O decreto 1313/1891, editado quase um século após a primeira lei de proteção ao menor (A Lei Peel de 1802 na Inglaterra), já trazia em seu preâmbulo os seus objetivos, que eram "atender à conveniência e à necessidade de regularizar o trabalho e as condições dos membros em avultado número de fábricas existentes na Capital Federal, a fim de impedir que, com prejuízo próprio e da propriedade futura da Pátria, sejam sacrificadas milhares de crianças...."

Houve, por parte do então Presidente da República, Deodoro da Fonseca, fixação da idade mínima de 12 anos para o ingresso nas fábricas, em sete horas não consecutivas a jornada diária dos menores de 12 a 15 anos do sexo feminino, e de 12 a 14 anos do sexo masculino e em nove horas, nas mesmas condições, os de 14 e 15 anos do sexo masculino.

Houve também a proibição do trabalho de crianças em máquinas em movimento e na faxina.

Já em 1917 começou a haver a proibição das crianças menores de 14 anos de trabalharem em fábricas. No entanto a maioria das crianças pobres e os filhos de imigrantes não tinham certidões de nascimento para provar sua idade, o que favorecia nas fábricas o trabalho de crianças de 8, 10 e 12 anos.
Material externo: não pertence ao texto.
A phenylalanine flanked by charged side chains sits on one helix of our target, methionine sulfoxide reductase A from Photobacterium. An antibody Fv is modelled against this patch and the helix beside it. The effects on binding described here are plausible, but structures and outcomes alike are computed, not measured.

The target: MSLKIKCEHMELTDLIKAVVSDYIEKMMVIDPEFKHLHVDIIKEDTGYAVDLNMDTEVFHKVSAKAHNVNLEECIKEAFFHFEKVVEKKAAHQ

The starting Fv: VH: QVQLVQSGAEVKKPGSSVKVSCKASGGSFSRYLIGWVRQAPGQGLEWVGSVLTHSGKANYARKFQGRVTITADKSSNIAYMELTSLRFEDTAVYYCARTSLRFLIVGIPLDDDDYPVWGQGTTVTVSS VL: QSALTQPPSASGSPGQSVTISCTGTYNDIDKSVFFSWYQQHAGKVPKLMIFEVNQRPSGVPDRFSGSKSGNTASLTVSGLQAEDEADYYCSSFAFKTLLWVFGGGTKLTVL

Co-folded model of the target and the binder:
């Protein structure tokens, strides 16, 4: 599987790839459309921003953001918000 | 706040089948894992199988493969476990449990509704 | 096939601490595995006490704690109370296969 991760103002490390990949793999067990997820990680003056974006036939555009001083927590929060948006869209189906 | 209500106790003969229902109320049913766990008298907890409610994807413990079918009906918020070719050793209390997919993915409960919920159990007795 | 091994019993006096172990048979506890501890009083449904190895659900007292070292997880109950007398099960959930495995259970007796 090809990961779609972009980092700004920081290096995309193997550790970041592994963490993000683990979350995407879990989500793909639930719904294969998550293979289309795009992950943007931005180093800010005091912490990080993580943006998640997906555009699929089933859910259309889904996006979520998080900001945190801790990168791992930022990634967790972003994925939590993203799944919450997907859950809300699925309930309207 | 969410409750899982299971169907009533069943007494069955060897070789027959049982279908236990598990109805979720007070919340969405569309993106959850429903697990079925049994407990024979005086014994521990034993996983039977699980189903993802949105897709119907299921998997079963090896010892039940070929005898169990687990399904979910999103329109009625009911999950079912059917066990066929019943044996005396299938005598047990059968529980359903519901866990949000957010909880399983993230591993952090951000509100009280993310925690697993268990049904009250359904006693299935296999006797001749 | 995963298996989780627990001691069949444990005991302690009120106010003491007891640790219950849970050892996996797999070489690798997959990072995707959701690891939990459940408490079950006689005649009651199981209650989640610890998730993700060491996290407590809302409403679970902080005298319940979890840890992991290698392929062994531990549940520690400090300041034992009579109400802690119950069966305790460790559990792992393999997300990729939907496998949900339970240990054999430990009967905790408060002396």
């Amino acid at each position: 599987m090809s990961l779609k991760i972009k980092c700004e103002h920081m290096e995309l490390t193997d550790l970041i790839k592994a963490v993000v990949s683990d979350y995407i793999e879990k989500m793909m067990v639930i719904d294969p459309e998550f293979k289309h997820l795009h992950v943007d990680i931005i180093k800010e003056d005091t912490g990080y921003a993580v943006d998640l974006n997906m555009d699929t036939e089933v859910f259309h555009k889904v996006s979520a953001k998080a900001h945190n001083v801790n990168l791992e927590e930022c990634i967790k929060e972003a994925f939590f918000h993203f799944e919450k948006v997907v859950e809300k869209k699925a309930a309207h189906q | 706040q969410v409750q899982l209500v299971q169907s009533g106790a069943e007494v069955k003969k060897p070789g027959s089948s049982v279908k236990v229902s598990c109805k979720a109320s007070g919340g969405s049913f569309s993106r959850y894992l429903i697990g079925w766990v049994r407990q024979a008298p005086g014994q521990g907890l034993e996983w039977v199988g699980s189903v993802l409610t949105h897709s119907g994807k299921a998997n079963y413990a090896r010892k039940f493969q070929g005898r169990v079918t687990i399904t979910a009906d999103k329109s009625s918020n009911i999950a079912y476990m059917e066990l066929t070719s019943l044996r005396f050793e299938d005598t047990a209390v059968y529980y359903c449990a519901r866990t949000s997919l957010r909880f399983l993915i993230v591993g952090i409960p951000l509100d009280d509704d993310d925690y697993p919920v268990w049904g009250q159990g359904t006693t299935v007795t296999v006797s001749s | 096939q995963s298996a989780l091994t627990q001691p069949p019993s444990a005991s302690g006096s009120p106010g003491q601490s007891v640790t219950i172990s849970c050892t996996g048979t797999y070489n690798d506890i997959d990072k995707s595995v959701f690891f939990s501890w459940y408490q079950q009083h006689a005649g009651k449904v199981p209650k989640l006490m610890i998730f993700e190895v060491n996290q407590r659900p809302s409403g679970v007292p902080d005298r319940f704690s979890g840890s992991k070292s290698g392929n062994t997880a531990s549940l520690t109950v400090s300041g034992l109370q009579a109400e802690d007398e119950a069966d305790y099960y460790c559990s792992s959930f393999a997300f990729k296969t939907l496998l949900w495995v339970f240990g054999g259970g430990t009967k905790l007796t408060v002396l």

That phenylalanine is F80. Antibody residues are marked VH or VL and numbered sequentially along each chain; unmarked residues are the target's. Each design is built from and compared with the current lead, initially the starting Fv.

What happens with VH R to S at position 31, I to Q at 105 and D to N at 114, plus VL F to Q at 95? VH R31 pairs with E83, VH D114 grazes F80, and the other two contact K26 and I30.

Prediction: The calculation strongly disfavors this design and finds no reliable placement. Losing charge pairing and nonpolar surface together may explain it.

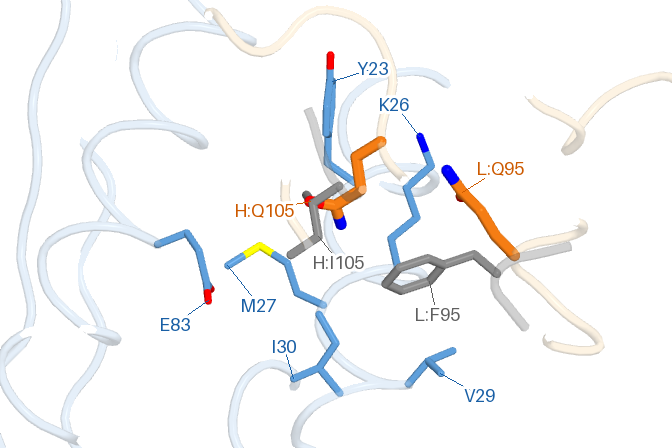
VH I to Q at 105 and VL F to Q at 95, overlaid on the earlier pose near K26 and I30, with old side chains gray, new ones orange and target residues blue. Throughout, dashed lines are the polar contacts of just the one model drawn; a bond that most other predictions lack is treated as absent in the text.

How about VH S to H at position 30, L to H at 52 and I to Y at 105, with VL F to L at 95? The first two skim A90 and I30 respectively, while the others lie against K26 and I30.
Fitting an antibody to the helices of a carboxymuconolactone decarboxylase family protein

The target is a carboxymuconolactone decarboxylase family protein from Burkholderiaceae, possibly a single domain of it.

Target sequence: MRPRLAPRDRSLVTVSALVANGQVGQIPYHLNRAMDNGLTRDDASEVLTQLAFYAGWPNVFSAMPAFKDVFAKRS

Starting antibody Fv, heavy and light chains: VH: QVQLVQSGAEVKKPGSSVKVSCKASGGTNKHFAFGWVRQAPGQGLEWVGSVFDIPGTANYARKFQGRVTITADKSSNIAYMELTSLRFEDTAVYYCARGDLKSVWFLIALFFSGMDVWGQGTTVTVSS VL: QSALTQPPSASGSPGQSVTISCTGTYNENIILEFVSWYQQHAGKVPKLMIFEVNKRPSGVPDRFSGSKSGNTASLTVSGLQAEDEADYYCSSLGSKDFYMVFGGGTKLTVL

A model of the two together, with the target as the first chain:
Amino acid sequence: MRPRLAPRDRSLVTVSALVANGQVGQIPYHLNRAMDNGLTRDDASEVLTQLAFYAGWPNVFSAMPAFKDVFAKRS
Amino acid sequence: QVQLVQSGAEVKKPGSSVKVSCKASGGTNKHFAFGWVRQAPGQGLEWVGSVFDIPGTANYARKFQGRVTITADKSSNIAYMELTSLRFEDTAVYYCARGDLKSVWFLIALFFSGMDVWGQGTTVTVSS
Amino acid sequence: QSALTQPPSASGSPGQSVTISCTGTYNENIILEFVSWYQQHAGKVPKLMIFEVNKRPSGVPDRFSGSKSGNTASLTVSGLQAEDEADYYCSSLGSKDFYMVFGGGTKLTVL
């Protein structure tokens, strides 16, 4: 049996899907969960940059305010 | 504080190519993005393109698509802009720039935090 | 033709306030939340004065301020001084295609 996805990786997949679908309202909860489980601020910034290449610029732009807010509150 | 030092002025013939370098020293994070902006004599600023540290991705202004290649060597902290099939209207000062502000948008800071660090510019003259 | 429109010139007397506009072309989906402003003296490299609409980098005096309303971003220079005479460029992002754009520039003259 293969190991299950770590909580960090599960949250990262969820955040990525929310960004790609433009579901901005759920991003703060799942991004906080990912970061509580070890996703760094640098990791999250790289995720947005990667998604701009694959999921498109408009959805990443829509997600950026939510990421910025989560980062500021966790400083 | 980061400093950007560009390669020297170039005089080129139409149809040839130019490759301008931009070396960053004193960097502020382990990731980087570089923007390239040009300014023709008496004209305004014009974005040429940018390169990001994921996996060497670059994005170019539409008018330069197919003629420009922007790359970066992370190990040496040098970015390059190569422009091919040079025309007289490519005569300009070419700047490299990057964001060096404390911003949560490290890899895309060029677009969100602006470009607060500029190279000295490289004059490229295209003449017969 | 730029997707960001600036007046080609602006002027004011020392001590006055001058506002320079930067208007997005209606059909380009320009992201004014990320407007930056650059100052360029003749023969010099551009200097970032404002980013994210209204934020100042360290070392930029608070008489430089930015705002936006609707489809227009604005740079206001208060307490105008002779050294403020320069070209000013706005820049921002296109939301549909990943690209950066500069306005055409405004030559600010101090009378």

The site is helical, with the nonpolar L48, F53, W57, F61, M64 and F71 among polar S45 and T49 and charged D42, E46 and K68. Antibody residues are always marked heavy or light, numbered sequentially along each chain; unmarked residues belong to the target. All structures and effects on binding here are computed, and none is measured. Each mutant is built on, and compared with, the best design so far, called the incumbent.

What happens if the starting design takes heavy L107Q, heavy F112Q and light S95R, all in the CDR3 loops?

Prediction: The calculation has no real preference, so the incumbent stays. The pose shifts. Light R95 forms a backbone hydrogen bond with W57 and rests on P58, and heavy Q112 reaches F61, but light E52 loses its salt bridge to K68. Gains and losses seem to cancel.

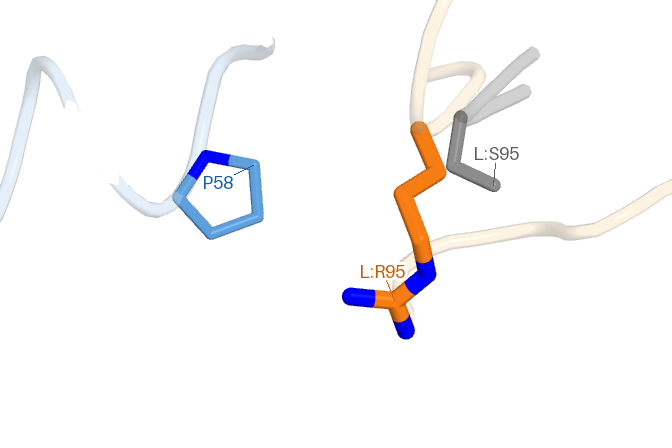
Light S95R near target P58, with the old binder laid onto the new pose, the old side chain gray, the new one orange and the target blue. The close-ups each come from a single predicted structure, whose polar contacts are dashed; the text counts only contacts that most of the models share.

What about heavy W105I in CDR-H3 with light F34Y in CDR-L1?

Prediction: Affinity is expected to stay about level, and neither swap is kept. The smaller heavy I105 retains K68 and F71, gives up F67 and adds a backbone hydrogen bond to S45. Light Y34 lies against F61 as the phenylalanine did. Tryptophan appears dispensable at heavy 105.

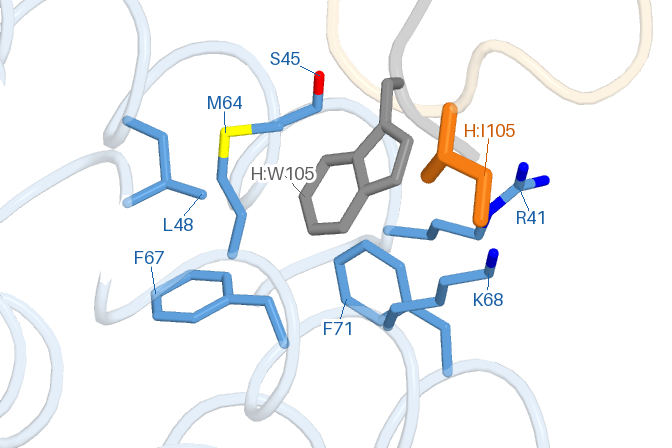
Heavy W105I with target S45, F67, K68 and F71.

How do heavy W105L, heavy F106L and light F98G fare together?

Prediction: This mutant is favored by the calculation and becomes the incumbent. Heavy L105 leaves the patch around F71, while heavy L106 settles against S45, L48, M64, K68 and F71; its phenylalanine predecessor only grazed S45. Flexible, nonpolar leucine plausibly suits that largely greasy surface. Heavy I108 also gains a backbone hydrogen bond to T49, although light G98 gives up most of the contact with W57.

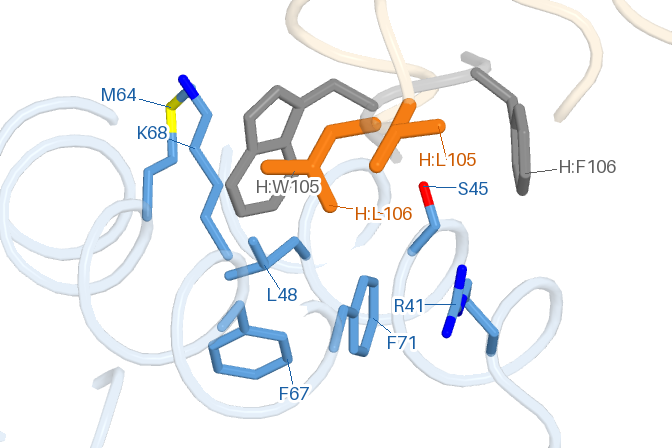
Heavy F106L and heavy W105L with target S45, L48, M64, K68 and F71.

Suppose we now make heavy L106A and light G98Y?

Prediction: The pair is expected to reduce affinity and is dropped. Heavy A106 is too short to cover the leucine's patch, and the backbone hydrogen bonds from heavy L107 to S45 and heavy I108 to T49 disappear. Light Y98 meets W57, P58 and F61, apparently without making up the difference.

"A regulamentação do trabalho infantil só ocorreu em 12 de Outubro de 1927 com a publicação do Código de Menores, que instituiu medidas tendentes a assegurar o desenvolvimento físico, mental e psicológico normal do menor com a proibição do trabalho de menores de 12 anos de idade, proibição de trabalho de menor de 14 anos nas atividades insalubres e perigosas; proibição ao menor de 18 anos de trabalhar em lugar perigoso à saúde, à vida, à moralidade, excessivamente fatigantes ou excessivo às suas forças; fixação em seis horas não consecutivas da jornada de trabalho do menor de 18 anos e proibição ao trabalho noturno."

No entanto, um habeas-corpus suspendeu por dois anos a entrada em vigor do Código, porque ele interferia no direito da família em decidir o que é melhor para os seus filhos.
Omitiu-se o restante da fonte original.